As one example, Vitousek said his research team has shown that as they travel down in altitude and up in temperature on Mauna Loa's slopes, plant production increases in a linear fashion, increasing by a constant amount with every constant change in elevation. Decomposition increases exponentially, doubling after 1,000 meters, quadrupling after 2,000 meters or so. This suggests that in a warming tropical climate, plants will decay and release nutrients to the soil and the air at a faster rate than new plants take up the nutrients and grow.

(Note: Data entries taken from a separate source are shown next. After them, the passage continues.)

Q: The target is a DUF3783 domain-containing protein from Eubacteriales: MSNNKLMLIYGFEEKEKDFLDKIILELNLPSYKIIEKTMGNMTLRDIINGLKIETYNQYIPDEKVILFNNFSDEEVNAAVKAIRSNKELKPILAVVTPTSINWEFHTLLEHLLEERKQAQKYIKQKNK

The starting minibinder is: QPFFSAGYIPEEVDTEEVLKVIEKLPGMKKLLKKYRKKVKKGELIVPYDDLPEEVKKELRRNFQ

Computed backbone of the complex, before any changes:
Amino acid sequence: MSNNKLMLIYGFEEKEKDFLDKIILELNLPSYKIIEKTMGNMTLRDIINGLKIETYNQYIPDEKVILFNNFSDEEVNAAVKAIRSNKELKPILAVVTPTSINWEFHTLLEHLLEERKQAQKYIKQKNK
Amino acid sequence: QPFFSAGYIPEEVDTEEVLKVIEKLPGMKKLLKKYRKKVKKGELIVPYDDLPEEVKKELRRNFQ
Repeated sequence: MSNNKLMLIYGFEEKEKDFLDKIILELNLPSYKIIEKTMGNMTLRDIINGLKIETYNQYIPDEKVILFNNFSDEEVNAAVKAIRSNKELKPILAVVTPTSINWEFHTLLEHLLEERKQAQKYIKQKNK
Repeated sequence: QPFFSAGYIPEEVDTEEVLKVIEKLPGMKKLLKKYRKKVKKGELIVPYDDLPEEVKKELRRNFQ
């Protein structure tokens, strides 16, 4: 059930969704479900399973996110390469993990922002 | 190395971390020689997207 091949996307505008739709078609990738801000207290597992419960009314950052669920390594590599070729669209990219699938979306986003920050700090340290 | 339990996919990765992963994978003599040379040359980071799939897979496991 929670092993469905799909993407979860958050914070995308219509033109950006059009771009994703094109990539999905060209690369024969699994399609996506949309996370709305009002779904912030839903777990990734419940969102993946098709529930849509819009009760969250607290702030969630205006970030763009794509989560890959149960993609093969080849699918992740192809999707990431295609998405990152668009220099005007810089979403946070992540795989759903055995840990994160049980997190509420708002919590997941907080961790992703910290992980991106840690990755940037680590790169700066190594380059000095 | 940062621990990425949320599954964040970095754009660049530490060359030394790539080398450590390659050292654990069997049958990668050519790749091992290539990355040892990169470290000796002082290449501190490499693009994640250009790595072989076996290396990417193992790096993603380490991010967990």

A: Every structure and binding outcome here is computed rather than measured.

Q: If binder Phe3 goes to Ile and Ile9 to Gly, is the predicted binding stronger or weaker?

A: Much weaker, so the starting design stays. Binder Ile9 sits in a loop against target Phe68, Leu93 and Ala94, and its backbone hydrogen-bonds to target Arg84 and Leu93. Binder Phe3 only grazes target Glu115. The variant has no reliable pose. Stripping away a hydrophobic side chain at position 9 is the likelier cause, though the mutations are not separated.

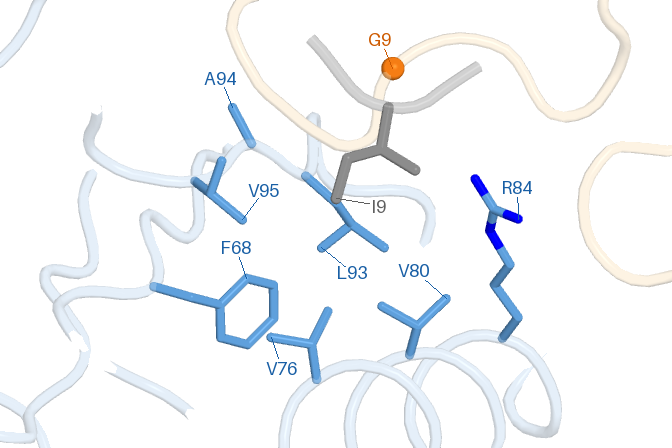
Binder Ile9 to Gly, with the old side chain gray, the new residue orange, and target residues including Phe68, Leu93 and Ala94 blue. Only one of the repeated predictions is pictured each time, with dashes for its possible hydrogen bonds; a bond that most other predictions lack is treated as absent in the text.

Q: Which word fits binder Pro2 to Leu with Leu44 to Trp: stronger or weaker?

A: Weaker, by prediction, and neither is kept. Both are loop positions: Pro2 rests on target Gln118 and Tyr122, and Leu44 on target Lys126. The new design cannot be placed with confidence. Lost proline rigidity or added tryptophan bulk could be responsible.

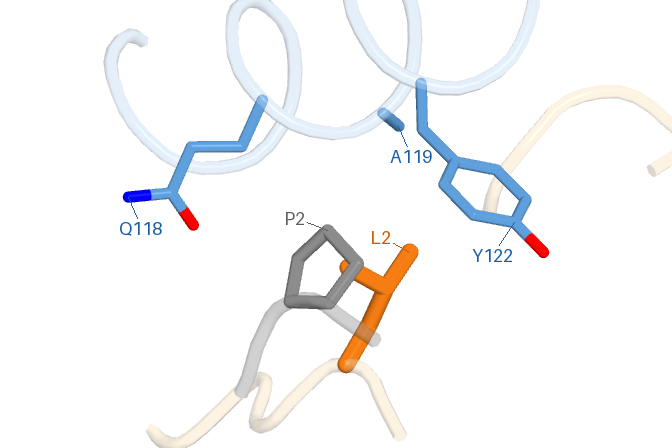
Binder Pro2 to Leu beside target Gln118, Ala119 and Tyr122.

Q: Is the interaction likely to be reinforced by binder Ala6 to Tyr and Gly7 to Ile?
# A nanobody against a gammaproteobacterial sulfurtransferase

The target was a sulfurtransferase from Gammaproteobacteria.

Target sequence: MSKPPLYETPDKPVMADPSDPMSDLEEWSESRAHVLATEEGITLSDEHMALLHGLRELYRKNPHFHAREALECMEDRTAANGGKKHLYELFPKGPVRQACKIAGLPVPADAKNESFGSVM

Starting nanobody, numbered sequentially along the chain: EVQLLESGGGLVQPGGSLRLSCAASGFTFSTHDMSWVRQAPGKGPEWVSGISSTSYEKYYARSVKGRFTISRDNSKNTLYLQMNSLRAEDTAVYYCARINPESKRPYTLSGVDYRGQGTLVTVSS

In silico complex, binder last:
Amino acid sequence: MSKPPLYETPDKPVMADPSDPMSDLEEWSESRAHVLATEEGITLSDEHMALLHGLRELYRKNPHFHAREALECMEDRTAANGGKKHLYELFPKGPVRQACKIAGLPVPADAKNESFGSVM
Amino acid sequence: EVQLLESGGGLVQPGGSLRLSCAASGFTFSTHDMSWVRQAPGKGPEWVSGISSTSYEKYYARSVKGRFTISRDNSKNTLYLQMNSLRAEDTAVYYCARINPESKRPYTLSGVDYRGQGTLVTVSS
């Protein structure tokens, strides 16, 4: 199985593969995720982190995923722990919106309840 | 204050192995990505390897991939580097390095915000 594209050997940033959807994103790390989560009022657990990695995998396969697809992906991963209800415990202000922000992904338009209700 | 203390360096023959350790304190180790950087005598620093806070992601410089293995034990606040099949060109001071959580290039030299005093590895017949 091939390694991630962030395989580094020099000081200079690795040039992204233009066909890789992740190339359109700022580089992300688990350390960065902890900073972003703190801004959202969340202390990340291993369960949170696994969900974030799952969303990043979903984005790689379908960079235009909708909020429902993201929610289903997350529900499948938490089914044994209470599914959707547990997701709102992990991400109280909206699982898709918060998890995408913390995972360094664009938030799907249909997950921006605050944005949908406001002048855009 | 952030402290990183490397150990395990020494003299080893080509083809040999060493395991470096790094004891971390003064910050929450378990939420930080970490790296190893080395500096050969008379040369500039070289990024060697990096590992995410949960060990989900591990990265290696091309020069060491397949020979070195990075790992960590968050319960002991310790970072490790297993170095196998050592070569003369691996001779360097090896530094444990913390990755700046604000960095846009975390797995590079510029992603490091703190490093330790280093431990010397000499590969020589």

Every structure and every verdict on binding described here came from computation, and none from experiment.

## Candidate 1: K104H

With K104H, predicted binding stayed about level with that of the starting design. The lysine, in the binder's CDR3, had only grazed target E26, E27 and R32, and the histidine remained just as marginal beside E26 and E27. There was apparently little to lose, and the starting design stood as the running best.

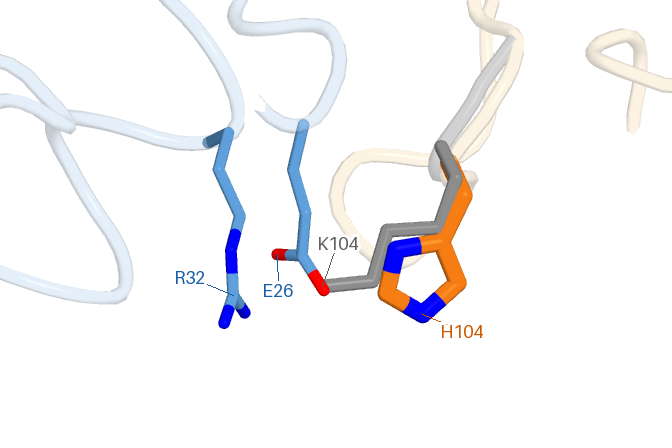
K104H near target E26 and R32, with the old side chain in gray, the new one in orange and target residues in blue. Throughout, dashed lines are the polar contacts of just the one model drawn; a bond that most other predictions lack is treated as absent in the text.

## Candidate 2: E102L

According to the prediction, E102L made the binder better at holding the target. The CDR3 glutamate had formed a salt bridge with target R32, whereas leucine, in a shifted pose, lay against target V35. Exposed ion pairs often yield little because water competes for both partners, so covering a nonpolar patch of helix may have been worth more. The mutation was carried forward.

One of Vitousek's graduate students, Alan Townsend, devised a model to calculate what this balance might mean during a period of global warming. He calculated that warmed-up tropical forests would decay more rapidly than plants could grow. They would produce extra carbon dioxide, which would act in a feedback loop to contribute to more warming. But in arctic tundra, a slight global warming would speed up plant production that had been inhibited by chilly temperatures. This would remove some CO2 from the atmosphere, and partly reverse the warming trend.

"The world is much more complicated than Mauna Loa," Vitousek said. "By studying Mauna Loa, we get data about a set of major processes and how they vary. Then you have to start thinking about real- world complications on continents."

He said that understanding a simple ecosystem is like understanding how organs work in a laboratory animal like a white rat. "You can apply that understanding in more complex systems - not every detail of it, because the complex systems include important new phenomena. But your path to understanding more complex systems is smoothed by your understanding of the simple ones."